L'aumentata spesa energetica derivante dall'attività fisica se per molti versi apporta notevoli benefici alla salute, implica anche un aumento delle sostanze di scarto dei processi metabolici.
I radicali liberi sono molecole prodotte dal nostro organismo quale risultato dell'ossidazione cellulare.
L'ossigeno, indispensabile alla vita, produce paradossalmente queste cellule killer in grado, nei casi più gravi, di distruggere il DNA cellulare. Sono causa di molte patologie e dell'invecchiamento degli esseri viventi.

Il nostro organismo è in grado di far fronte al processo fisiologico di formazione dei radicali liberi con un proprio sistema antiossidante da sostenere con un'assunzione sufficiente di Vitamine C ed E, carotenoidi, polifenoli, antocianine, ecc, sostanze antiossidanti per eccellenza. Gli antiossidanti proteggono il nostro organismo da malattie gravi, cardiovascolari e degenerative, proprio perché in grado di limitare i danni dei radicali liberi. Sono presenti in natura soprattutto nella frutta e negli ortaggi.

Quando la quantità di radicali liberi è superiore a quello naturale, il nostro sistema non è più in grado di neutralizzare l'eccesso. Si ha una vera aggressione delle cellule con produzione di stress ossidativo, i cui danni non sono evidenti nell'immediato. Nel tempo si ha un invecchiamento dei tessuti con diminuzione in termini di efficienza. L'invecchiamento della pelle è il primo segnale di questo processo.

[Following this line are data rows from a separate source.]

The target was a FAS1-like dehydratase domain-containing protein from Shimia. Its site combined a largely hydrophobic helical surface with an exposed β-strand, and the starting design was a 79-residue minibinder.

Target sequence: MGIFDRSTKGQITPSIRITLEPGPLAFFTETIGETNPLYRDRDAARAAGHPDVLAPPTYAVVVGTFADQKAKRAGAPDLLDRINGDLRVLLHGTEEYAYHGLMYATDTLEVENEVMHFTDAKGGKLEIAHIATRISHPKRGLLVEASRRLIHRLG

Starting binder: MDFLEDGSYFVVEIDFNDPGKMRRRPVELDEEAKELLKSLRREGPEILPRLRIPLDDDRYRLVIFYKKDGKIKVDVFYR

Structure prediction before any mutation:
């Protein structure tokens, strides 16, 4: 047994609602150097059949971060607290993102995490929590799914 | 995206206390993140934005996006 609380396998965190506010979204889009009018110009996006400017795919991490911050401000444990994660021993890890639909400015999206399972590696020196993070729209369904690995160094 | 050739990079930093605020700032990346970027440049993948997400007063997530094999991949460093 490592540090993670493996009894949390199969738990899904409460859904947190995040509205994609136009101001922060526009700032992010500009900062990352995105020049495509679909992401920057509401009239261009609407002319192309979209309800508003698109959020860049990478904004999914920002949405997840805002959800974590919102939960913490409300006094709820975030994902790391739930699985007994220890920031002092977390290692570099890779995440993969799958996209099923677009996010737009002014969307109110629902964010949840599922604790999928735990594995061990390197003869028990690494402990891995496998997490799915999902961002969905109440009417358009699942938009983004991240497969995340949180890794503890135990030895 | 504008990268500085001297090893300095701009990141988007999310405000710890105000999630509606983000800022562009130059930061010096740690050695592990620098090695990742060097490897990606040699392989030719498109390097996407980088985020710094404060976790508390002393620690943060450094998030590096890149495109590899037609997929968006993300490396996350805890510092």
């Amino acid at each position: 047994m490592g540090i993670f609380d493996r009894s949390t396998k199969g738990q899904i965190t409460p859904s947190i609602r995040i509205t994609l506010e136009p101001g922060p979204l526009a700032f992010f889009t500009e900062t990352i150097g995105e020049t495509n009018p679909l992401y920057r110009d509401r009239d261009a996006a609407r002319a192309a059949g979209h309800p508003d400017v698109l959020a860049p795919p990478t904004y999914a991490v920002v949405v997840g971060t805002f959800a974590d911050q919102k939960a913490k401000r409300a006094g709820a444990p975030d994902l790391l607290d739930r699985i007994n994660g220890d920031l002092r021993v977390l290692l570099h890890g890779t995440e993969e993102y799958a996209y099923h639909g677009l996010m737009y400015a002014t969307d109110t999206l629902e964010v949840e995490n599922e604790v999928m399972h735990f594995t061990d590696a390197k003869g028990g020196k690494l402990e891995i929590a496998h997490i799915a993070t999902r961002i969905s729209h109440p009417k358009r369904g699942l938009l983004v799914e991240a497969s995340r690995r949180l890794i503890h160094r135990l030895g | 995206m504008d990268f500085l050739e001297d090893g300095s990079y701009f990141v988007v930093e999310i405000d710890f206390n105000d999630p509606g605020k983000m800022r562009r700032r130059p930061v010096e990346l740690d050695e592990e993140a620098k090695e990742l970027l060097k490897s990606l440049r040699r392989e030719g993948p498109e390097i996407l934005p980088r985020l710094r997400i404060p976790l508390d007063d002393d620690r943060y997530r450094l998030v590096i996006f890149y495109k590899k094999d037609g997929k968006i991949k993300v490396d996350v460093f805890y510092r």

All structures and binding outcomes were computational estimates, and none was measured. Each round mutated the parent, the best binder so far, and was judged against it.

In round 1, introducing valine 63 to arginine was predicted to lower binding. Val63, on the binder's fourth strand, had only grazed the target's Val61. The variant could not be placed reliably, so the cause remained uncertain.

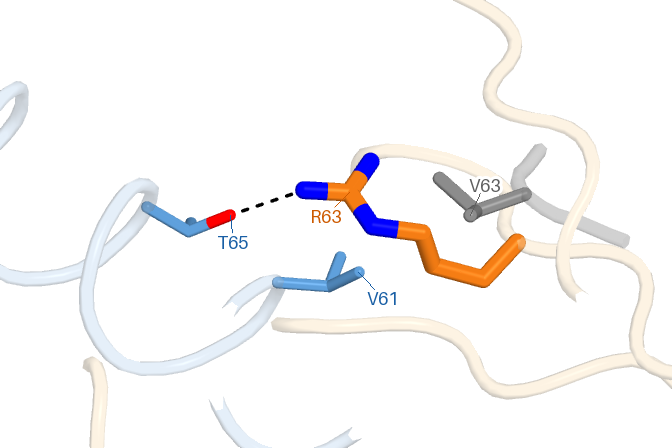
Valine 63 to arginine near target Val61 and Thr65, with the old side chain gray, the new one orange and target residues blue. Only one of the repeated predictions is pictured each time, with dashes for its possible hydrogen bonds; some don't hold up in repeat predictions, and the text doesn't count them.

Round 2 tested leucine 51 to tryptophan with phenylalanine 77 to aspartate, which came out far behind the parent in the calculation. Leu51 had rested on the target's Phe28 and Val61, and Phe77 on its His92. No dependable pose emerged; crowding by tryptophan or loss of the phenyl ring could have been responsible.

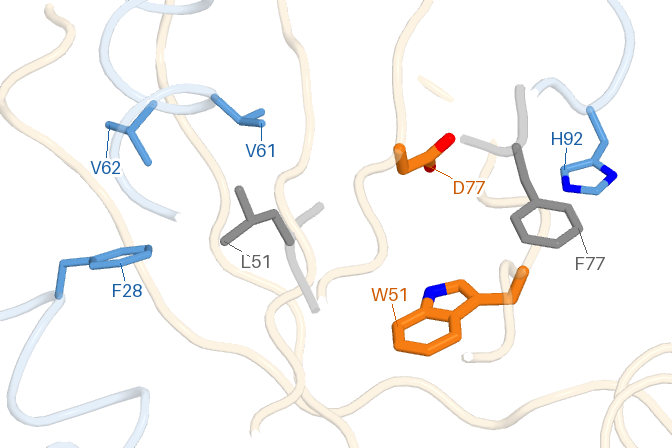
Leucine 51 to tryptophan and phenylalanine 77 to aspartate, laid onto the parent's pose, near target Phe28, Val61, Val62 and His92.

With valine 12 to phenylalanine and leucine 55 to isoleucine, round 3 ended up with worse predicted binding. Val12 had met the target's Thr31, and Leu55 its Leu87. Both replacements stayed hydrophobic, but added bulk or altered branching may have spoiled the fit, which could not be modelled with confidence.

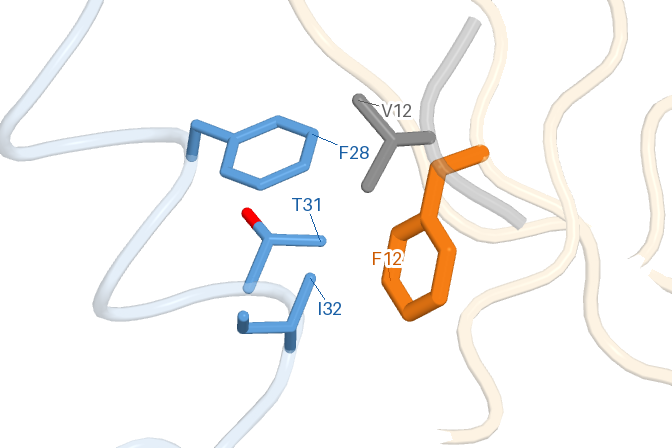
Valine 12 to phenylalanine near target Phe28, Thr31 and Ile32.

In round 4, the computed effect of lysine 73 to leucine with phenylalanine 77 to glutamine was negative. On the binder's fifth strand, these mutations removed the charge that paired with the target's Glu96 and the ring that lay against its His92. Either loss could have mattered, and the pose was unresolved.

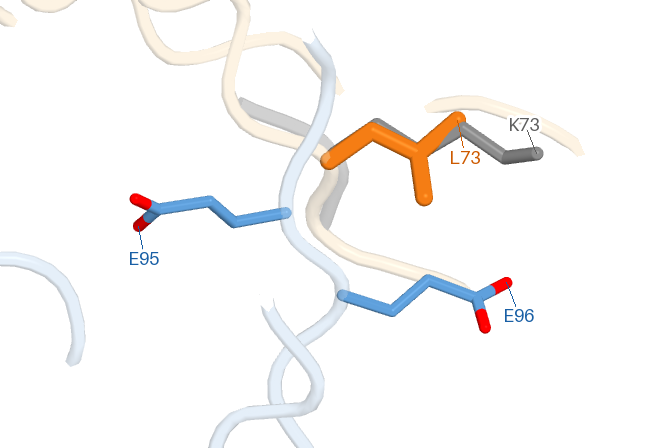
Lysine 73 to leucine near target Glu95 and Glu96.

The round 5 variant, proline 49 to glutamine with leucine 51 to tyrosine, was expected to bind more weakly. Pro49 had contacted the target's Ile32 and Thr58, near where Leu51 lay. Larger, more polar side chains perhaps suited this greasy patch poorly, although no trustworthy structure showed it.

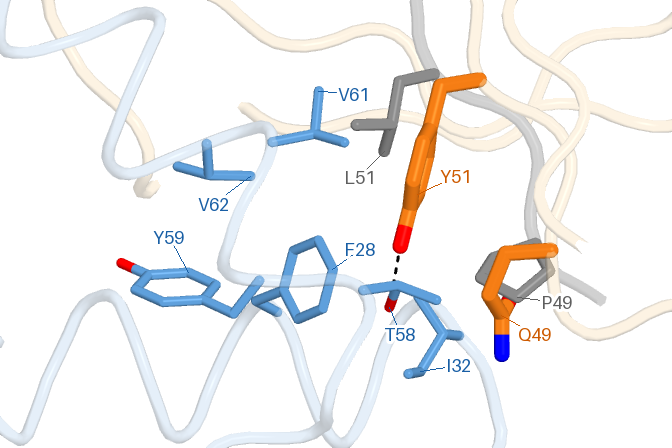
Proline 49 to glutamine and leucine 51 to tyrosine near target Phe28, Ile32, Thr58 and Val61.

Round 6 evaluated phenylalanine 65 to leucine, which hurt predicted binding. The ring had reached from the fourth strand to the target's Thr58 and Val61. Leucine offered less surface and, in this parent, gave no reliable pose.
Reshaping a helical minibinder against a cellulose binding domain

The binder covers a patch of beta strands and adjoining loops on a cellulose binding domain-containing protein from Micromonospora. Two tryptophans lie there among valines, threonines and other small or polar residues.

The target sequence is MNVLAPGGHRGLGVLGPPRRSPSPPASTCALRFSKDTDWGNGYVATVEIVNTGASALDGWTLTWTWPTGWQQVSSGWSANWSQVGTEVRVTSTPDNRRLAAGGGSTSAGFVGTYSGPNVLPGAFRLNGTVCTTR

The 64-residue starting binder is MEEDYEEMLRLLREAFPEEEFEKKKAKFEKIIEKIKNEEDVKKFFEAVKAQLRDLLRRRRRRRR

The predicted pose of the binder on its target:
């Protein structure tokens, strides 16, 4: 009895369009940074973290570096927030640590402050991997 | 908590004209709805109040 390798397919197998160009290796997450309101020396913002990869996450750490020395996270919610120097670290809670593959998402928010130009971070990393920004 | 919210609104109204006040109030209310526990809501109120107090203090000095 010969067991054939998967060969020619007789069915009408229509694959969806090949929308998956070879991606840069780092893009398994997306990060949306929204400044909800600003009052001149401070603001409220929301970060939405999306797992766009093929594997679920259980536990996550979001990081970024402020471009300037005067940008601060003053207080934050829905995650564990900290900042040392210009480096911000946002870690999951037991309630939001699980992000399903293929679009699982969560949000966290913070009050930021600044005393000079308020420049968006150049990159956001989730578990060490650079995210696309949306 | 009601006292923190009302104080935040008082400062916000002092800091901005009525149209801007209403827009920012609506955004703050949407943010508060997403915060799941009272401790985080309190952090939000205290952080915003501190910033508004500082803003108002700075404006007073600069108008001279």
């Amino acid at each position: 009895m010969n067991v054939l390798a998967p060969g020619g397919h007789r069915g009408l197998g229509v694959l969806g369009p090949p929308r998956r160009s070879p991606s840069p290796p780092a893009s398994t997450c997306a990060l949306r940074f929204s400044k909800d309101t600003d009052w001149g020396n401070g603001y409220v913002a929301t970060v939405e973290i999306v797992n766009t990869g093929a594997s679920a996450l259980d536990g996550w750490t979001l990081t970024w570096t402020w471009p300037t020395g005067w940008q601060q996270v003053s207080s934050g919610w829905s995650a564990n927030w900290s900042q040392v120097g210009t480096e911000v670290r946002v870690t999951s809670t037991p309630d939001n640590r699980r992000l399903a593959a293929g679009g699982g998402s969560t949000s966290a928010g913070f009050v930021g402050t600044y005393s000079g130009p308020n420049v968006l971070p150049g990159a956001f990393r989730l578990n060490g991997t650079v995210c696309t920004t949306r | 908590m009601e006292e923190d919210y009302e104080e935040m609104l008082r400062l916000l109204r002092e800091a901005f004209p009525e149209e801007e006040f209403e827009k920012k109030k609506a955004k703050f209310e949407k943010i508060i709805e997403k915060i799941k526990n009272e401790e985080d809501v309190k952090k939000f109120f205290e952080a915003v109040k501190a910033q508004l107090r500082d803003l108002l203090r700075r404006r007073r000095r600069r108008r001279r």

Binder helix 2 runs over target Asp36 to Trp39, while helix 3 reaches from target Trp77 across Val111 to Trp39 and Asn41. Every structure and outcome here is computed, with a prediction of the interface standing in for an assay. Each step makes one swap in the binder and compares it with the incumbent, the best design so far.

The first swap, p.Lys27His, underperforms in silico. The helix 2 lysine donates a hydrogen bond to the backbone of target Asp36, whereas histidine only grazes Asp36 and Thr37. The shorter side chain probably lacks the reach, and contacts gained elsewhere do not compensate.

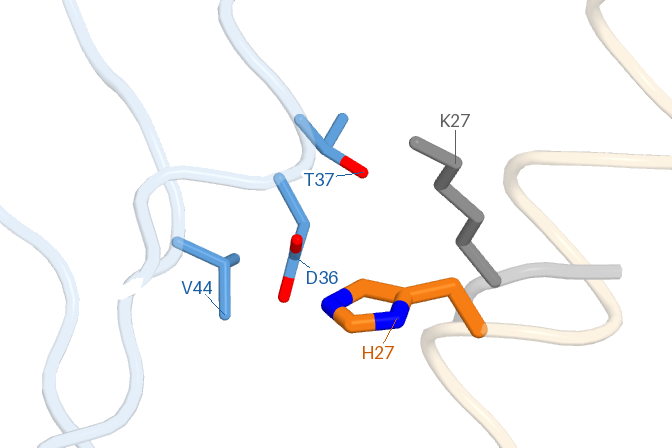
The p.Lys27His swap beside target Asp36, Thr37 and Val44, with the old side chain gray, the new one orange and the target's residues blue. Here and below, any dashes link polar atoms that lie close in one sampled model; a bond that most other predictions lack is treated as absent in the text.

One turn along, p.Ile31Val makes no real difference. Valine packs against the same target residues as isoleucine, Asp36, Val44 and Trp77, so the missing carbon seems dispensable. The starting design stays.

In condizioni normali di salute non è solo la pratica sportiva a provocare aumento di radicali liberi. Stress psico-fisico, inquinamento ambientale, fumo, radiazioni solari, abuso d'alcol, alimentazione non bilanciata, sono i casi in cui si ha un aumento sopra i valori soglia dei radicali liberi.
In Italia l'aspettativa di vita è di circa 75 anni. Se una persona mantenesse sempre normali i livelli dei radicali liberi, si potrebbe arrivare a 120 anni.
La moderazione, anche nella pratica sportiva, è un consiglio centenario.